As the American Academy of Family Physicians explains, direct primary care is a practice model that provides comprehensive primary care to a patient in exchange for a recurring retainer fee, typically billed monthly, rather than charging for services paid by the patient or an insurer. It is akin to concierge care and similarly provides prompt access to a physician, but is differentiated from it by lower retainer fees.
“For a low monthly subscription fee, you get an all-access pass directly to your doctor,” Dr. Kainkaryam says in a TedX talk, “A Health Care Choice You Didn't Know You Could Afford.” As described in his talk, the care he provides includes in-person visits, telehealth, phone calls, email and text messages, all without co-pays. It also includes some tests without added costs and can offer lower-cost labs, imaging and medications.
While mostly associated with primary care, the direct care model can be applied to most nonsurgical medical specialties, Dr. Kainkaryam told the AMA, citing rheumatology, endocrinology, gynecology and neurology as examples.
“More physicians, they're seeing it happen in primary care, and they're saying, ‘Wait a minute, we're not that different in the way I practice. Let me take that chance and adopt that model into what I'm doing.’”
Varied patients, consistent care
4 Elements, which Dr. Kainkaryam runs with a physician partner, Diana Rodriguez, MD, now has about 700 patients who pay the practice’s monthly membership fee. He says a direct-care physician should be able to care for panel of between 400 to 600 patients, compared with 2,500 to 5,000 for a traditional practice.

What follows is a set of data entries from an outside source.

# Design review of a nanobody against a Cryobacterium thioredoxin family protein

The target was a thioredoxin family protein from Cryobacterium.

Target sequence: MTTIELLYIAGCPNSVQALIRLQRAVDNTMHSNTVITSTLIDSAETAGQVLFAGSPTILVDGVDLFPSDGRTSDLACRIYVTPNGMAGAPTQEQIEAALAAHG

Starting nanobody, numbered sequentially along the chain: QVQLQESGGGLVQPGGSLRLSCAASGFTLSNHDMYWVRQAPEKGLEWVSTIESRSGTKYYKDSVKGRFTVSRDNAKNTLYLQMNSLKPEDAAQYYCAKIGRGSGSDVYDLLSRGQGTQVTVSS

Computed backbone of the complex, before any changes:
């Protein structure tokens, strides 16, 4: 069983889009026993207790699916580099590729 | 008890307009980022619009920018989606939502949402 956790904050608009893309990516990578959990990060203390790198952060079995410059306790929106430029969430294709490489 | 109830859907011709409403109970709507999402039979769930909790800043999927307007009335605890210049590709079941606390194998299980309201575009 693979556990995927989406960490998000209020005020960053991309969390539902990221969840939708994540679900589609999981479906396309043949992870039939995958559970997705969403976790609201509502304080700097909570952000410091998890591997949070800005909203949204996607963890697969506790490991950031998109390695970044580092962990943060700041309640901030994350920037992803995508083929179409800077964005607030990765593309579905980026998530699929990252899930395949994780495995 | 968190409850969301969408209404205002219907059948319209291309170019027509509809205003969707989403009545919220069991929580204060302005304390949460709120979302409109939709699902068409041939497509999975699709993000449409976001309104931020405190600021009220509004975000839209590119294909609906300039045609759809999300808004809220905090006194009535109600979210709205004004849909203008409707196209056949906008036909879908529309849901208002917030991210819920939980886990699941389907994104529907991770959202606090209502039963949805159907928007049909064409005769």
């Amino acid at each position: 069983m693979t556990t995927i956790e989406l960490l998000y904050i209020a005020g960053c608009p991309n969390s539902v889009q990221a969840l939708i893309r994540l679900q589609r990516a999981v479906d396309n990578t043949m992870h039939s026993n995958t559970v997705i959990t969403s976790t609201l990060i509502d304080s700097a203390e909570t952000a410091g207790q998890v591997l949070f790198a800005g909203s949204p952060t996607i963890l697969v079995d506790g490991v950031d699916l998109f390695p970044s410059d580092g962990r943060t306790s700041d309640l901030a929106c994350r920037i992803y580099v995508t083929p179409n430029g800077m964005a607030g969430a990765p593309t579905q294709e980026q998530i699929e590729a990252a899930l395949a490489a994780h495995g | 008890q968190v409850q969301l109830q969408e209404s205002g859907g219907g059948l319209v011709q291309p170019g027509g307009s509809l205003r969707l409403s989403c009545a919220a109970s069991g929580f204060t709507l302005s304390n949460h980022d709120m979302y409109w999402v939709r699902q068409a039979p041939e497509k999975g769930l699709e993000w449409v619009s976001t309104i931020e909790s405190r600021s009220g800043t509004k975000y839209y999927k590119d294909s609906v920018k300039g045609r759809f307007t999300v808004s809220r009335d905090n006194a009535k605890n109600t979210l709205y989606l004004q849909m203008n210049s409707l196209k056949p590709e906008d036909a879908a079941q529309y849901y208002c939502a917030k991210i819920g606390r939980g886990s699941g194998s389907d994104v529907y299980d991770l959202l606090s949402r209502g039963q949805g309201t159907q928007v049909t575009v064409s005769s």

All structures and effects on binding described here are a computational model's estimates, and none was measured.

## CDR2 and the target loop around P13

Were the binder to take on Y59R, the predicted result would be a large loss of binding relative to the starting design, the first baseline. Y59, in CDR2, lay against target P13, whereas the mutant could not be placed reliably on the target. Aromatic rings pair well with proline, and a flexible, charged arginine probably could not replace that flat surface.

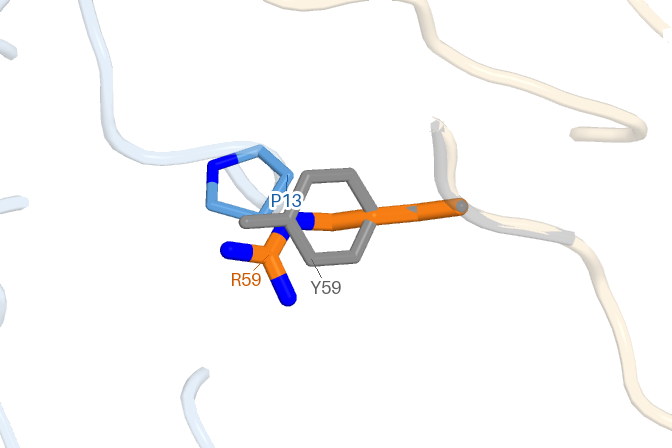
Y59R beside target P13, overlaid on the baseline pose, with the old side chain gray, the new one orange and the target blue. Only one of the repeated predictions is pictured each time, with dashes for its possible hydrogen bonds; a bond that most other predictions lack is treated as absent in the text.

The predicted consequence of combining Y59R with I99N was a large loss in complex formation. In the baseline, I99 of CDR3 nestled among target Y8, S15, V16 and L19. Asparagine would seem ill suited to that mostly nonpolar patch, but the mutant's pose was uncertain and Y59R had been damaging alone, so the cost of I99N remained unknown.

Patients from many walks of life are drawn to getting care from a direct-care physician practice, Dr. Kainkaryam said.
“I’ve got patients who are living paycheck to paycheck, for whom I am their only access to health care,” he says. “I have patients who are human trafficking victims ... I have patients who are on Medicaid, Medicare, who say, ‘I'd rather just pay my membership and see the doc.’”
While Dr. Kainkaryam’s practice includes affluent patients too, “everyone, despite your socioeconomic status, gets the same level of care. Just cause you’re wealthy doesn’t get you more, and just cause you’re not doesn’t get you less with respect to your primary care access.”
In addition to patients seeking a high level of preventive care, Dr. Kainkaryam also has patients with complex medical conditions who sought him out because the standard care model wasn’t meeting their needs. These patients, whose conditions include muscular dystrophies, rare congenital malformations, and autism spectrum disorders, “really want that personalized care,” he said.
Similarly, while 4 Elements has contracts with large employers, the practice also provides care for employees of numerous small businesses. Reflecting his own entrepreneurial nature, Dr. Kainkaryam said he loves working with the latter clients and helping them with their business.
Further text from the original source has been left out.